Should You Buy Palantir Technologies Stock Before Feb. 3?

Published January 27, 2025

Palantir Technologies (PLTR) has been one of the standout stocks of 2024, experiencing a remarkable rise of 340%. An investment of $15,000 in this data analytics company at the beginning of the year would have surged to an impressive value of over $66,000 by year-end.

A significant factor behind Palantir's impressive stock performance is its robust revenue growth. The company's data analytics platform, which leverages artificial intelligence (AI), has opened up new opportunities for government and commercial clients, allowing them to streamline processes and improve decision-making.

Palantir's CEO, Alex Karp, is optimistic about future growth prospects, which has fueled investor enthusiasm for the stock. As the company prepares to announce its earnings on February 3, many are questioning whether they should invest in shares ahead of this event.

Will Palantir's revenue growth continue its upward trend?

Palantir's Artificial Intelligence Platform (AIP) has acted as a powerful catalyst for growth. Through engaging sessions known as boot camps, the company has demonstrated its platform's value to potential clients, resulting in a significant uptick in sales driven by high demand for AI solutions. In fact, Palantir has not only maintained its already elevated revenue growth but has also seen it accelerate in recent quarters.

During its last earnings call in November, Karp remarked on the "unrelenting" demand for their services and highlighted that the company "absolutely eviscerated this quarter," with revenue increasing by 30% year over year.

However, with Karp building expectations, investors should be cautious about what to anticipate from the upcoming results on February 3. Even if the company performs well, this alone may not lead to a significant rise in stock price.

Is the stock's slow start to 2025 a harbinger of future trends?

As of now, Palantir's shares have dropped slightly by more than 5% at the start of the new year. While this is not a dramatic decline, it could indicate that the initial excitement around the stock might be diminishing.

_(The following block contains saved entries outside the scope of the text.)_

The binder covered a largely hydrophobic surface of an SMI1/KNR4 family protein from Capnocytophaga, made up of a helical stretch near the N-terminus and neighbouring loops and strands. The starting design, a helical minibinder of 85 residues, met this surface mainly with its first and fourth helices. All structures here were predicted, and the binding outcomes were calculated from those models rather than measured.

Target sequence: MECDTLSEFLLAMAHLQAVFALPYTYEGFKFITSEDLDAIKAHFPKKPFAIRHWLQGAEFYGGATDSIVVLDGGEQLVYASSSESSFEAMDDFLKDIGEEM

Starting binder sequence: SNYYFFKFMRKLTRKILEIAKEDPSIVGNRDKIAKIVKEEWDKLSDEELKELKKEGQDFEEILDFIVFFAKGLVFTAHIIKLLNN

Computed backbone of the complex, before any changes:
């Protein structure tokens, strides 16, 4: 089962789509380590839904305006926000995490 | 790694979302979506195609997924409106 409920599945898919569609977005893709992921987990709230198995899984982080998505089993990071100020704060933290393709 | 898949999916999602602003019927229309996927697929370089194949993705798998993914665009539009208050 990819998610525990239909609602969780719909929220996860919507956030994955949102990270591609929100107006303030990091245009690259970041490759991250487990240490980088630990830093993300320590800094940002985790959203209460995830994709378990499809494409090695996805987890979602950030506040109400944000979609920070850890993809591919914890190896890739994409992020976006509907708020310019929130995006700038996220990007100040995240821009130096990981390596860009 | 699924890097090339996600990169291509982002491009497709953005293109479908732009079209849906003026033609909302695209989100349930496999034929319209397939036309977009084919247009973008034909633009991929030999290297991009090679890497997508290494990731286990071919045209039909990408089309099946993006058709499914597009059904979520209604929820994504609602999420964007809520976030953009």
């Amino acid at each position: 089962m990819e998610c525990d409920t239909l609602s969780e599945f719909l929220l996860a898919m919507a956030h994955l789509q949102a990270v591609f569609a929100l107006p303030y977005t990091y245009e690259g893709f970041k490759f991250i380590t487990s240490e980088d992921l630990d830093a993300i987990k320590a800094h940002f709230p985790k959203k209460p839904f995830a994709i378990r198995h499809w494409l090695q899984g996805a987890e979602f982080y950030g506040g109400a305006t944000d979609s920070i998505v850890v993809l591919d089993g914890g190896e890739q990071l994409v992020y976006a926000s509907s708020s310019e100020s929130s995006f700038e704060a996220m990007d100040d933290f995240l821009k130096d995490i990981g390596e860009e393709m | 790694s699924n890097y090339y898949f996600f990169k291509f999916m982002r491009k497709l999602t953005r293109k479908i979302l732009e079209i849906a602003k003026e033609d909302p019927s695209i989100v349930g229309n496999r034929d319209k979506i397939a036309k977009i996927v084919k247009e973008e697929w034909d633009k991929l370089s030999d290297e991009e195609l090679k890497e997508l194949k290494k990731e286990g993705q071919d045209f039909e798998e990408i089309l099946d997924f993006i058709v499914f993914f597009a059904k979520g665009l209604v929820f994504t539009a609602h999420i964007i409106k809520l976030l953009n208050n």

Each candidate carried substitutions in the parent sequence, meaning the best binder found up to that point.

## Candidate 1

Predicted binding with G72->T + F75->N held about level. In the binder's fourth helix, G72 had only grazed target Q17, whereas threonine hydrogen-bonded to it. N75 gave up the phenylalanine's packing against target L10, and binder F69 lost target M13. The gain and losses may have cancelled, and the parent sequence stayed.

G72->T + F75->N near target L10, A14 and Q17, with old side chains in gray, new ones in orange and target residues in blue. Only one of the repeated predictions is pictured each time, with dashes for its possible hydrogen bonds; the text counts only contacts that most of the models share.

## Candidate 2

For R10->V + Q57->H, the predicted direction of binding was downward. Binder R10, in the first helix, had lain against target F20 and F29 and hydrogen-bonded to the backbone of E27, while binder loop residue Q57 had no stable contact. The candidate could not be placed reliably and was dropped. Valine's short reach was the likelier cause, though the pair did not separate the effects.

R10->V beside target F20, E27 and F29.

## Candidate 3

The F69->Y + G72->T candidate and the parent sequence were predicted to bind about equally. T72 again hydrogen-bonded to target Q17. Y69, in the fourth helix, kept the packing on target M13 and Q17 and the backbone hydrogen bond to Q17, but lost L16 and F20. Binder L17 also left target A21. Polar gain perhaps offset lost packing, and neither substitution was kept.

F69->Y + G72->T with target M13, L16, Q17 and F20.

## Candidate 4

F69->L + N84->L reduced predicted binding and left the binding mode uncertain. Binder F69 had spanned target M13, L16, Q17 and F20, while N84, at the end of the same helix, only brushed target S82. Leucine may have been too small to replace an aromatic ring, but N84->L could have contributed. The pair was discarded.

The primary concern surrounding Palantir is its high valuation. Although earnings have been improving, the stock trades at around 150 times the expected profits for the next year. Even considering long-term perspectives, Palantir's price/earnings-to-growth (PEG) ratio exceeds 3. A stock is generally considered to be a good buy if its PEG ratio is under 1, putting Palantir far outside that range.

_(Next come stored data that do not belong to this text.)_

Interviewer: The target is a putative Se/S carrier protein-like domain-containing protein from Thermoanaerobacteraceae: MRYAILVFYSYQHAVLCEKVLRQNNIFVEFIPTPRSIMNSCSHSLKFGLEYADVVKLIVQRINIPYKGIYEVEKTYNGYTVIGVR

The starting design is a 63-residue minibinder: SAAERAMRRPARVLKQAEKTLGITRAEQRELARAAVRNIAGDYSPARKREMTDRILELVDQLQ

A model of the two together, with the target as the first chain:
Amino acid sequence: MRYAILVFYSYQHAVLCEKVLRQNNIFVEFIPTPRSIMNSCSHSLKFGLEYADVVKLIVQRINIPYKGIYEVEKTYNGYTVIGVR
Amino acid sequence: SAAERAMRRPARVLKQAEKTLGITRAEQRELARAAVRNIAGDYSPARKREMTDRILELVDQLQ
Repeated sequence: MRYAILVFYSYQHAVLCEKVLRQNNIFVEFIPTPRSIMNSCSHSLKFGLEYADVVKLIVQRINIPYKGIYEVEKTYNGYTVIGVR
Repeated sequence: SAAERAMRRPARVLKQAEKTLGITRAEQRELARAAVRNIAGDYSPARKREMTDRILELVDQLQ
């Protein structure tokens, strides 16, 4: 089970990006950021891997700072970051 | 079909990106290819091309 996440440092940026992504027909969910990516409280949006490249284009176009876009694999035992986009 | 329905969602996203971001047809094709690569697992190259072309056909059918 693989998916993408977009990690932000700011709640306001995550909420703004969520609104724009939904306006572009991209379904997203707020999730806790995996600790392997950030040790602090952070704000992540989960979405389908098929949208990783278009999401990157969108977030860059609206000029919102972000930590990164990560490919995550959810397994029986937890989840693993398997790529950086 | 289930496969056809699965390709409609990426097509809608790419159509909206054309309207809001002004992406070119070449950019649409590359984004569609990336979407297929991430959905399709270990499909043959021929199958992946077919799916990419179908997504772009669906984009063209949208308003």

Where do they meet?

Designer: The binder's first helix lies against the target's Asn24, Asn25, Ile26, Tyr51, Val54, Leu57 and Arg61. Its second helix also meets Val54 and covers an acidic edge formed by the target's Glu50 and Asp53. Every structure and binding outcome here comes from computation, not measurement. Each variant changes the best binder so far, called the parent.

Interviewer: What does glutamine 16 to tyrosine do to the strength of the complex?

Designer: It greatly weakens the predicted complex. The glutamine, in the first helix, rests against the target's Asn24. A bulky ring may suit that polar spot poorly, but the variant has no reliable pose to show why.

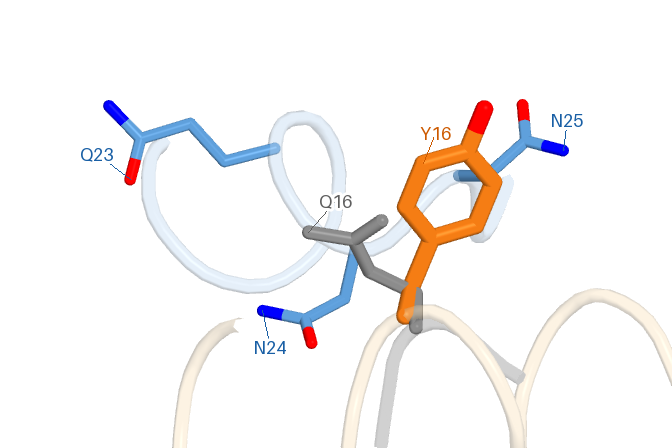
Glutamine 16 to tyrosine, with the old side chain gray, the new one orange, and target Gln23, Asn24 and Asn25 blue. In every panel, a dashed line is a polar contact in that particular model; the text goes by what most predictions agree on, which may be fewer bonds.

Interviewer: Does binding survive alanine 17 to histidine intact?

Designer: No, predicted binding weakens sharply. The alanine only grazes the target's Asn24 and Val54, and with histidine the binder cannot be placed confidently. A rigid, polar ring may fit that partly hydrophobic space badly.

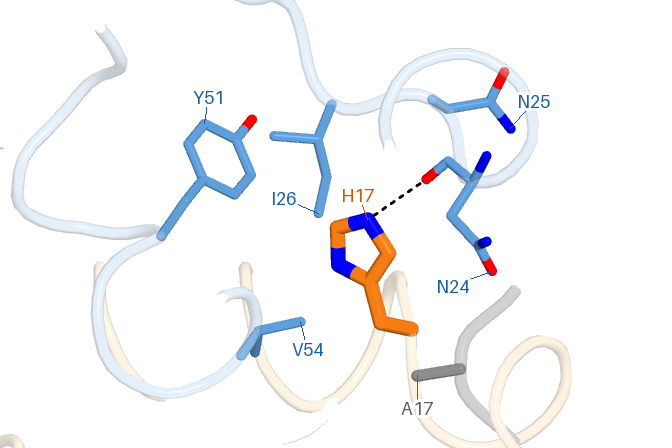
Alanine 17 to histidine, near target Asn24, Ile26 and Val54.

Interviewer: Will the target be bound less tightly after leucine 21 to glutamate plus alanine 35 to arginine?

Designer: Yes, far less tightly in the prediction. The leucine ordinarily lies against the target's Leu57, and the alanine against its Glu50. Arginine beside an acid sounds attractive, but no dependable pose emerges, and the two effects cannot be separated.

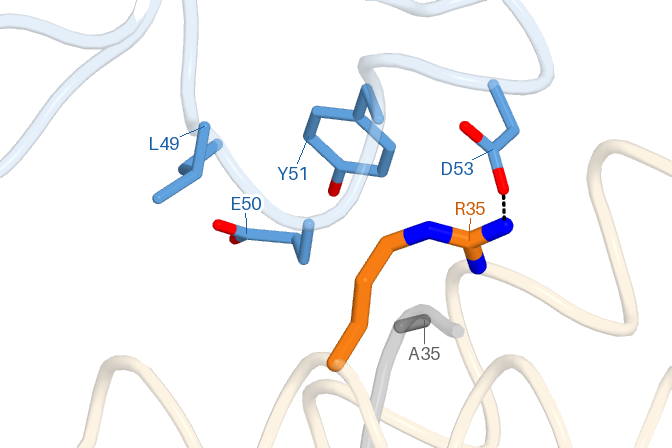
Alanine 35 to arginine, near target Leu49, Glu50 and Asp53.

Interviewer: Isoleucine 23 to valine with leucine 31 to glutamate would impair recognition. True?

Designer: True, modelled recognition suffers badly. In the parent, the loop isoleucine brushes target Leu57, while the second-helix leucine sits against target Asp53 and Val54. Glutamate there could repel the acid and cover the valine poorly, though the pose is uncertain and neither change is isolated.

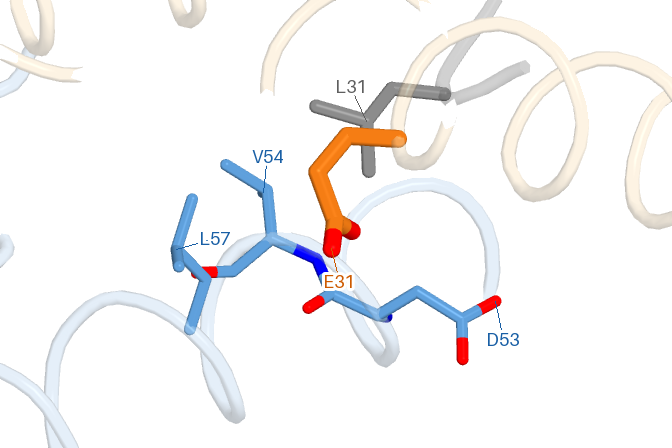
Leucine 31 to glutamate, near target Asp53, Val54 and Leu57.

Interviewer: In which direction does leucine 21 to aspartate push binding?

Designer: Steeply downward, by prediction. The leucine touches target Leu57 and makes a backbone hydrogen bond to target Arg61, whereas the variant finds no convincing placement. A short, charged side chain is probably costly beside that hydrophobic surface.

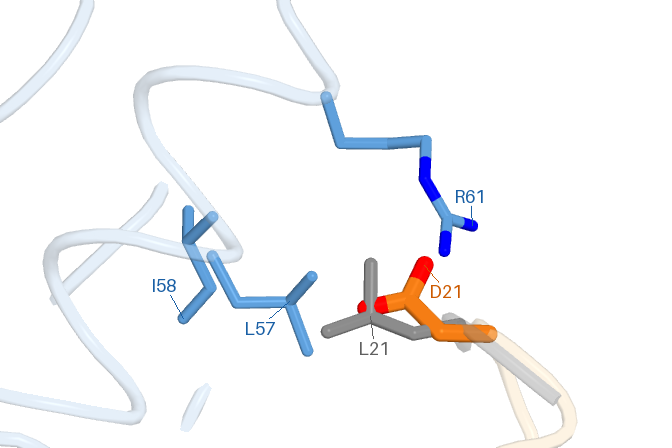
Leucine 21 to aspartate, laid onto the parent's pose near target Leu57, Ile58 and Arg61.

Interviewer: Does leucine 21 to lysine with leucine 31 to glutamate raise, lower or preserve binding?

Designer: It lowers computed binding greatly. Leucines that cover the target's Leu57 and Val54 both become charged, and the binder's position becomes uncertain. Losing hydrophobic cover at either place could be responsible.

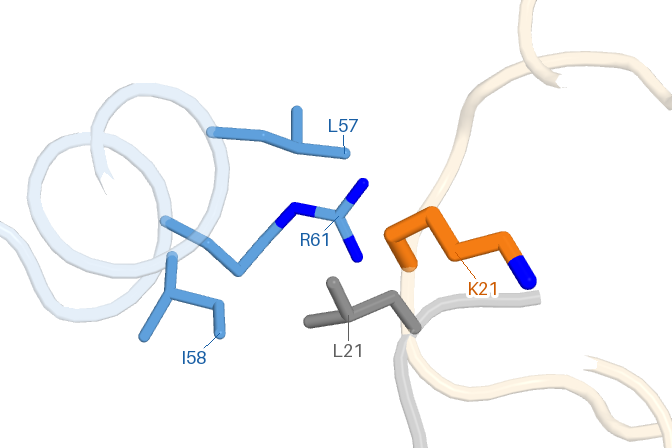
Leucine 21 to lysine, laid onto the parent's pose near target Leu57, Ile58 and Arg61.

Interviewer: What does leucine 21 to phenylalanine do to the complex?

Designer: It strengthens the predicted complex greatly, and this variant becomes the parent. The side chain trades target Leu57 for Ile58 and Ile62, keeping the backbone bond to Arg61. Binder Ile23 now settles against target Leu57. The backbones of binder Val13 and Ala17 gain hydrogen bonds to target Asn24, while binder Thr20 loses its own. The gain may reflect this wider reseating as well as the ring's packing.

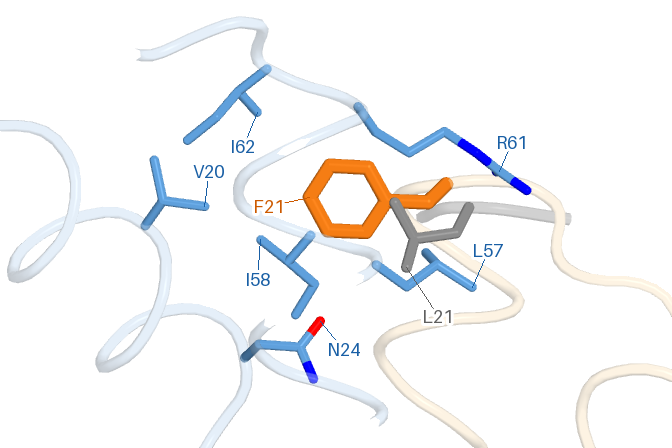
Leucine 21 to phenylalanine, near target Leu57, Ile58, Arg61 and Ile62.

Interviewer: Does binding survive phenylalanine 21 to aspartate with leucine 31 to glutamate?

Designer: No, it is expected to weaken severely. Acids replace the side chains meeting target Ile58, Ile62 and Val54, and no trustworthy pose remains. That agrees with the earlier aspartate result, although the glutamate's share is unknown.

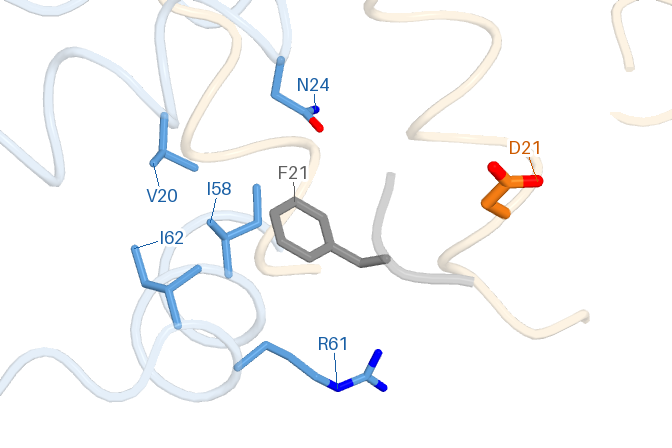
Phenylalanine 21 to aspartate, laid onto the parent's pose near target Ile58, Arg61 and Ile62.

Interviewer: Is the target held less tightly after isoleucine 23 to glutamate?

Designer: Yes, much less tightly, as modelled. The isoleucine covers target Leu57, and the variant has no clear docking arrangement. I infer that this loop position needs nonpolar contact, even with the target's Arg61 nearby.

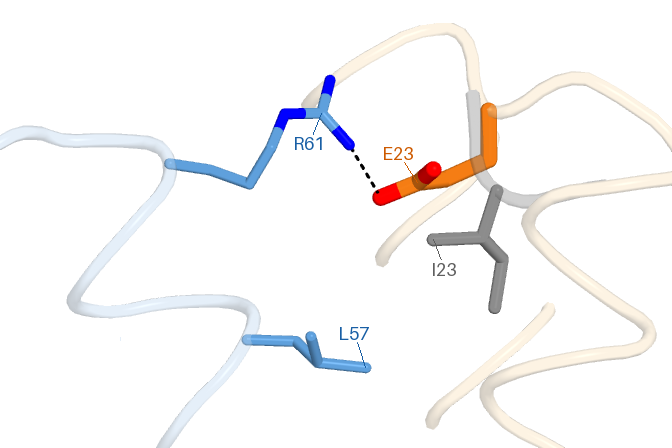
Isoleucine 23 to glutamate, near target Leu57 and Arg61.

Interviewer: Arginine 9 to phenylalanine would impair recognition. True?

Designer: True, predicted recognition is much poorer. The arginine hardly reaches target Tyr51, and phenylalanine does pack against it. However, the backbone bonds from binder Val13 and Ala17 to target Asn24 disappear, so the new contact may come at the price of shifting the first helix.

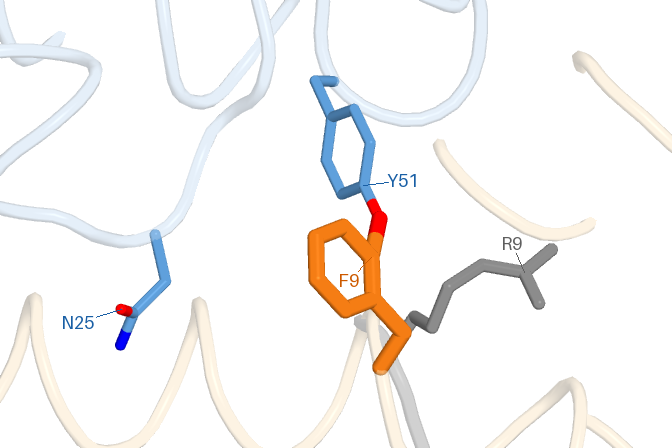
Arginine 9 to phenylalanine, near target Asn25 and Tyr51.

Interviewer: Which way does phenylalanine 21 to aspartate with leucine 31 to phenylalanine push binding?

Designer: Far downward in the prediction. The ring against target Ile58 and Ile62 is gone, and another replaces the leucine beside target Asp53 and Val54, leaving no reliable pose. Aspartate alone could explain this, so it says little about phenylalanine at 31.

For short-term investors, there's a real risk of the stock not experiencing a substantial rally, even if growth rates continue to climb. With such a high valuation, much of the anticipated growth is already factored into the stock price. Unless Palantir significantly surpasses earnings forecasts and gives an optimistic outlook for the rest of the year, the stock may still fall in value in the near term.

Why some investors might delay buying Palantir's stock

Considering its current valuation, Palantir's stock appears to carry more risk than potential reward. The upcoming earnings report could provide two important insights: whether the company's growth remains strong and whether the market's enthusiasm is starting to fade, indicating concerns over Palantir's high valuation. If the company does report strong results but the stock remains stagnant, it may suggest growing apprehension among investors about the stock's lofty price.

Given its excessive valuation, Palantir is one of the riskier stocks to consider for this year. While it remains an interesting company to monitor, there are likely better-priced growth stocks available for purchase today.